Total Dana Kampanye Prabowo-Sandiaga per Februari Sentuh Rp 134 Miliar

Oleh Liputan6.com pada 27 Feb 2019, 16:31 WIB
Diperbarui 01 Mar 2019, 12:14 WIB
Cawapres Sandiaga Uno saat memaparkan laporan dana kampanye di Media Center Prabowo-Sandi, Jalan Sriwijaya, Kebayoran Baru, Jakarta Selatan, Rabu (27/2/2019).

Liputan6.com, Jakarta - Badan Pemenangan Nasional (BPN) Prabowo Subianto-Sandiaga Uno mengumumkan dana penerimaan dan pengeluaran kampanye Pilpres 2019. Dikutip dari data BPN, per Februari 2019, total dana kampanye Prabowo-Sandi sebesar Rp 134 miliar dan yang telah digunakan sebanyak Rp 116,8 miliar.

Bendahara Umum BPN, Thomas Djiwandono menuturkan, capres Prabowo Subianto menyumbang sebanyak Rp 36,4 miliar dan cawapres Sandiaga Uno sebesar Rp 95,4 miliar.

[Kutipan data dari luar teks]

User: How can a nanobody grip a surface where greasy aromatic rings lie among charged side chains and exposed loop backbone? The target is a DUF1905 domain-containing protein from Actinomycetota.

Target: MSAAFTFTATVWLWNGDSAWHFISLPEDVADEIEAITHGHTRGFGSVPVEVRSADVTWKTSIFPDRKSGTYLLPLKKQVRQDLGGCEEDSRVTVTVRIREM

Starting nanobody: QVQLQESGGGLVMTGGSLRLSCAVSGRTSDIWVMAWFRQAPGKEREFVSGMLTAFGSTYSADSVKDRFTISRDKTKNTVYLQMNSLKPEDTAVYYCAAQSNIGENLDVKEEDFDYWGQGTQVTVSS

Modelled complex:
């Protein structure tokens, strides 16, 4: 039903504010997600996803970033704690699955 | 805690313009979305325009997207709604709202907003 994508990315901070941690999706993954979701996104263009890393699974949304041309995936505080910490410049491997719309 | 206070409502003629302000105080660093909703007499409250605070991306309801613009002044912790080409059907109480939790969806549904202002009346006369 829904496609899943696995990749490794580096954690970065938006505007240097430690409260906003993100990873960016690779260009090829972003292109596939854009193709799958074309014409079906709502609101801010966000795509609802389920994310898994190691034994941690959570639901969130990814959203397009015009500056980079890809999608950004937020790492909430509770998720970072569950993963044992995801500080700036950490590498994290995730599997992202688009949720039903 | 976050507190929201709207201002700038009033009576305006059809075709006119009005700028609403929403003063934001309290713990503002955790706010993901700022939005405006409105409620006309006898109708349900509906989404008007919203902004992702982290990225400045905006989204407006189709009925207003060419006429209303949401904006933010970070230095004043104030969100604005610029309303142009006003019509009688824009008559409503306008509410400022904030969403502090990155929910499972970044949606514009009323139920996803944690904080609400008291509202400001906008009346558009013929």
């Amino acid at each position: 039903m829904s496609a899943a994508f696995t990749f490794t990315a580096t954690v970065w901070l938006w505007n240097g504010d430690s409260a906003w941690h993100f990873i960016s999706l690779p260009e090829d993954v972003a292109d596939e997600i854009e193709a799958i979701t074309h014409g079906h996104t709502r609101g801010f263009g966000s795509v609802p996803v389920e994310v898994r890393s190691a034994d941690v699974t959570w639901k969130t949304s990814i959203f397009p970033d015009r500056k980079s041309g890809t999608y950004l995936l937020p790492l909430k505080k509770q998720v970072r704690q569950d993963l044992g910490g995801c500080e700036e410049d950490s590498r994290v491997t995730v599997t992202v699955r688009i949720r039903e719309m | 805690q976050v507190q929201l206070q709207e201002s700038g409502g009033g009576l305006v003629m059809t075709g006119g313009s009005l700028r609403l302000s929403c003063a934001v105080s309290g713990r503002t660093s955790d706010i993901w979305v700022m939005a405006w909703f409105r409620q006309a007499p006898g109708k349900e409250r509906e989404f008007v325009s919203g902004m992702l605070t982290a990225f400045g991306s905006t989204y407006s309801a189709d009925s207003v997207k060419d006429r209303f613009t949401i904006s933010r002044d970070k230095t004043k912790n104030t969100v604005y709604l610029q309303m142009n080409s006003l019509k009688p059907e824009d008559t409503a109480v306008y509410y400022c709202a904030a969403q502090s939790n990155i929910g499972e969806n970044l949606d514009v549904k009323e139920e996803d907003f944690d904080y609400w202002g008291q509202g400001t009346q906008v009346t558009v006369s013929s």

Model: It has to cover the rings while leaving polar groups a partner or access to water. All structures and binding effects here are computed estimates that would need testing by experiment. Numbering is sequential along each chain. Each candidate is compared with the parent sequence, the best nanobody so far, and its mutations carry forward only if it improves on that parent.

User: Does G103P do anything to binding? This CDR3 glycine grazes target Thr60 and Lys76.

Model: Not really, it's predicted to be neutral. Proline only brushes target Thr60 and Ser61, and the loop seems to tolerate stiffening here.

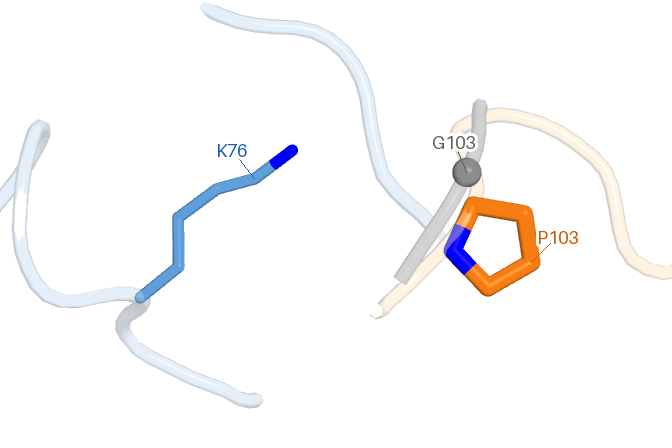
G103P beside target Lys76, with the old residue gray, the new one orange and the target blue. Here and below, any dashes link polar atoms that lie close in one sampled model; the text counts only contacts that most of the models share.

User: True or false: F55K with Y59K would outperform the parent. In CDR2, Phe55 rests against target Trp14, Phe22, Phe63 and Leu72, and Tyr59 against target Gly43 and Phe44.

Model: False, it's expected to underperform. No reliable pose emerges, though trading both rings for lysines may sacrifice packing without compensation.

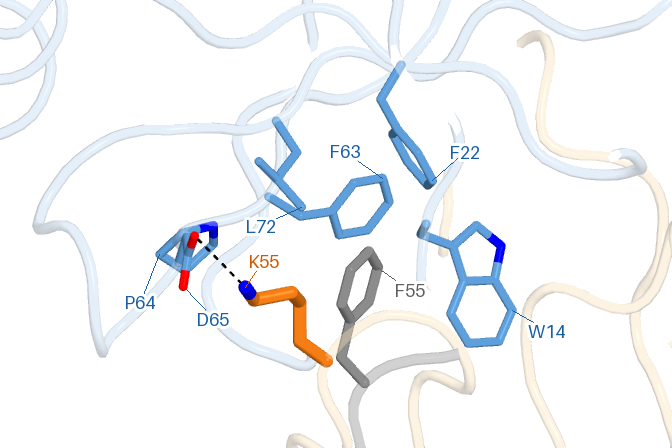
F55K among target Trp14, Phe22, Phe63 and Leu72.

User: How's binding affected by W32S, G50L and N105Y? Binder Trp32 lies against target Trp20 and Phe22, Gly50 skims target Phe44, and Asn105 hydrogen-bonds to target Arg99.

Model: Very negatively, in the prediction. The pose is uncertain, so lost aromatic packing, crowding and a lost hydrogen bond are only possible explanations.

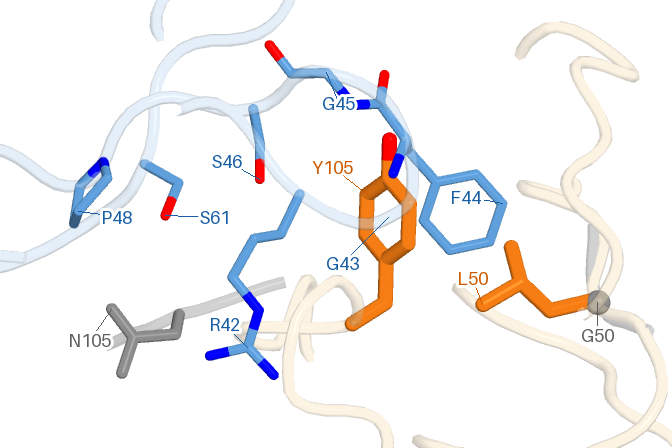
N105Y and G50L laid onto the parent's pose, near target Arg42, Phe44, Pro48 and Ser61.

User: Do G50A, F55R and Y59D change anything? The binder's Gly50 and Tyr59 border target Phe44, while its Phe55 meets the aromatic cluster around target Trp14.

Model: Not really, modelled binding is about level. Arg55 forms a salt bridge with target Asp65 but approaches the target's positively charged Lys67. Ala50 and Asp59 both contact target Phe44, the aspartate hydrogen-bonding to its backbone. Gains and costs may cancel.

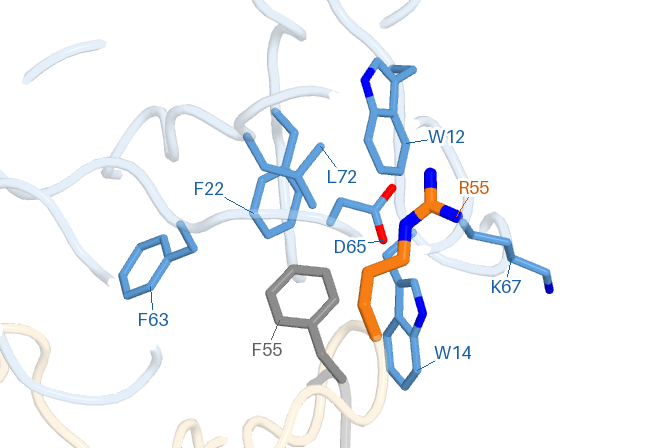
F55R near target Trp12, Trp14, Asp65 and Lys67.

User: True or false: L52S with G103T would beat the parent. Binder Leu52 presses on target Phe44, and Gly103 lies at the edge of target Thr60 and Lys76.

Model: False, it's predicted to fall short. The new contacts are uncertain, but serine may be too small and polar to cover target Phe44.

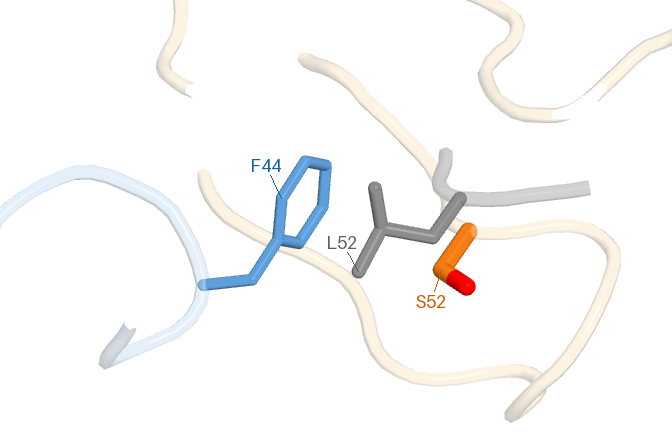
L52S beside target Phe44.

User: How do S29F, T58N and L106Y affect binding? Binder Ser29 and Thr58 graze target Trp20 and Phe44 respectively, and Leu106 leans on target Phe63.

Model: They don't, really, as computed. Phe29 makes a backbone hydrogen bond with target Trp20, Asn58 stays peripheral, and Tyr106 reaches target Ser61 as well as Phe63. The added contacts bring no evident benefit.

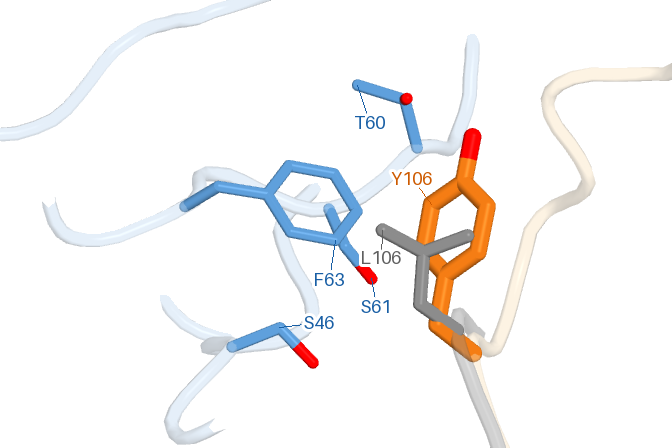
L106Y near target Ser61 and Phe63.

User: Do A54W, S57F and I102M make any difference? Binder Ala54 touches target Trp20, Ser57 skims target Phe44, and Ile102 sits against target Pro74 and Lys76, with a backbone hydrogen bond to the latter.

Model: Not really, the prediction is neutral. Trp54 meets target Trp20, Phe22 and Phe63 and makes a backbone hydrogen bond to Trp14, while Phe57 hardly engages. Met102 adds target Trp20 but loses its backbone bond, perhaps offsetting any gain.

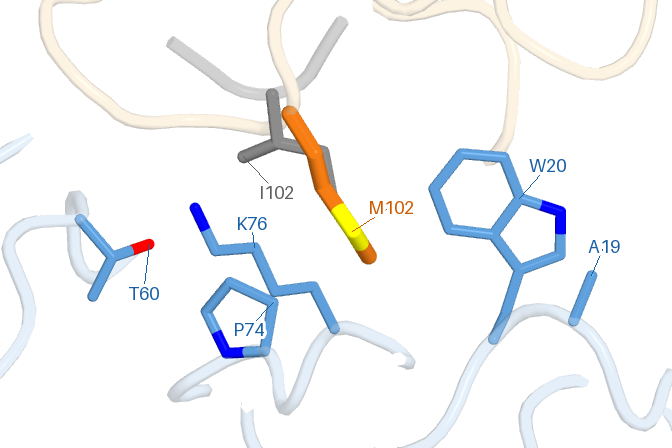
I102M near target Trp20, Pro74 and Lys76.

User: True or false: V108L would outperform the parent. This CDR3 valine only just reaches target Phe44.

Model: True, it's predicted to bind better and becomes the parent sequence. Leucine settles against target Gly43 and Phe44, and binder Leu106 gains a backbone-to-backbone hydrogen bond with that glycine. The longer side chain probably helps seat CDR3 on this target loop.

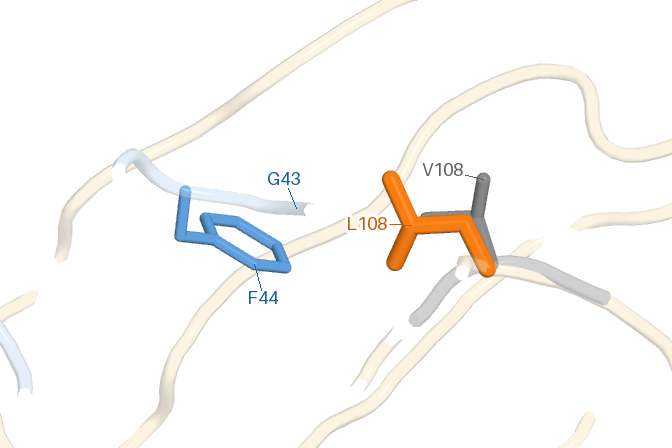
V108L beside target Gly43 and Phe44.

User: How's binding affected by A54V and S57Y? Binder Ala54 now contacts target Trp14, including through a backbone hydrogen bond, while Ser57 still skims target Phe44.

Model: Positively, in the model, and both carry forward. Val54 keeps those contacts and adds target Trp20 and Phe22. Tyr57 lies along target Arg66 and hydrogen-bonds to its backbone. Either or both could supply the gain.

"Dana kampanye yang kita terima itu total Rp 134 miliar, sumbangan dari Pak Prabowo Rp 36,4 miliar dan dari Pak Sandiaga Rp 95,4 miliar," ujar Thomas saat memaparkan laporan dana kampanye di Media Center Prabowo-Sandi, Jalan Sriwijaya, Kebayoran Baru, Jakarta Selatan, Rabu (27/2/2019).

Selain itu, ada dana dari pihak perorangan, seperti dari masyarakat hingga komunitas. Menurut dia, sumbangan dana kampanye dari masyarakat dan komunitas tersebut meningkat signifikan pada Februari ini.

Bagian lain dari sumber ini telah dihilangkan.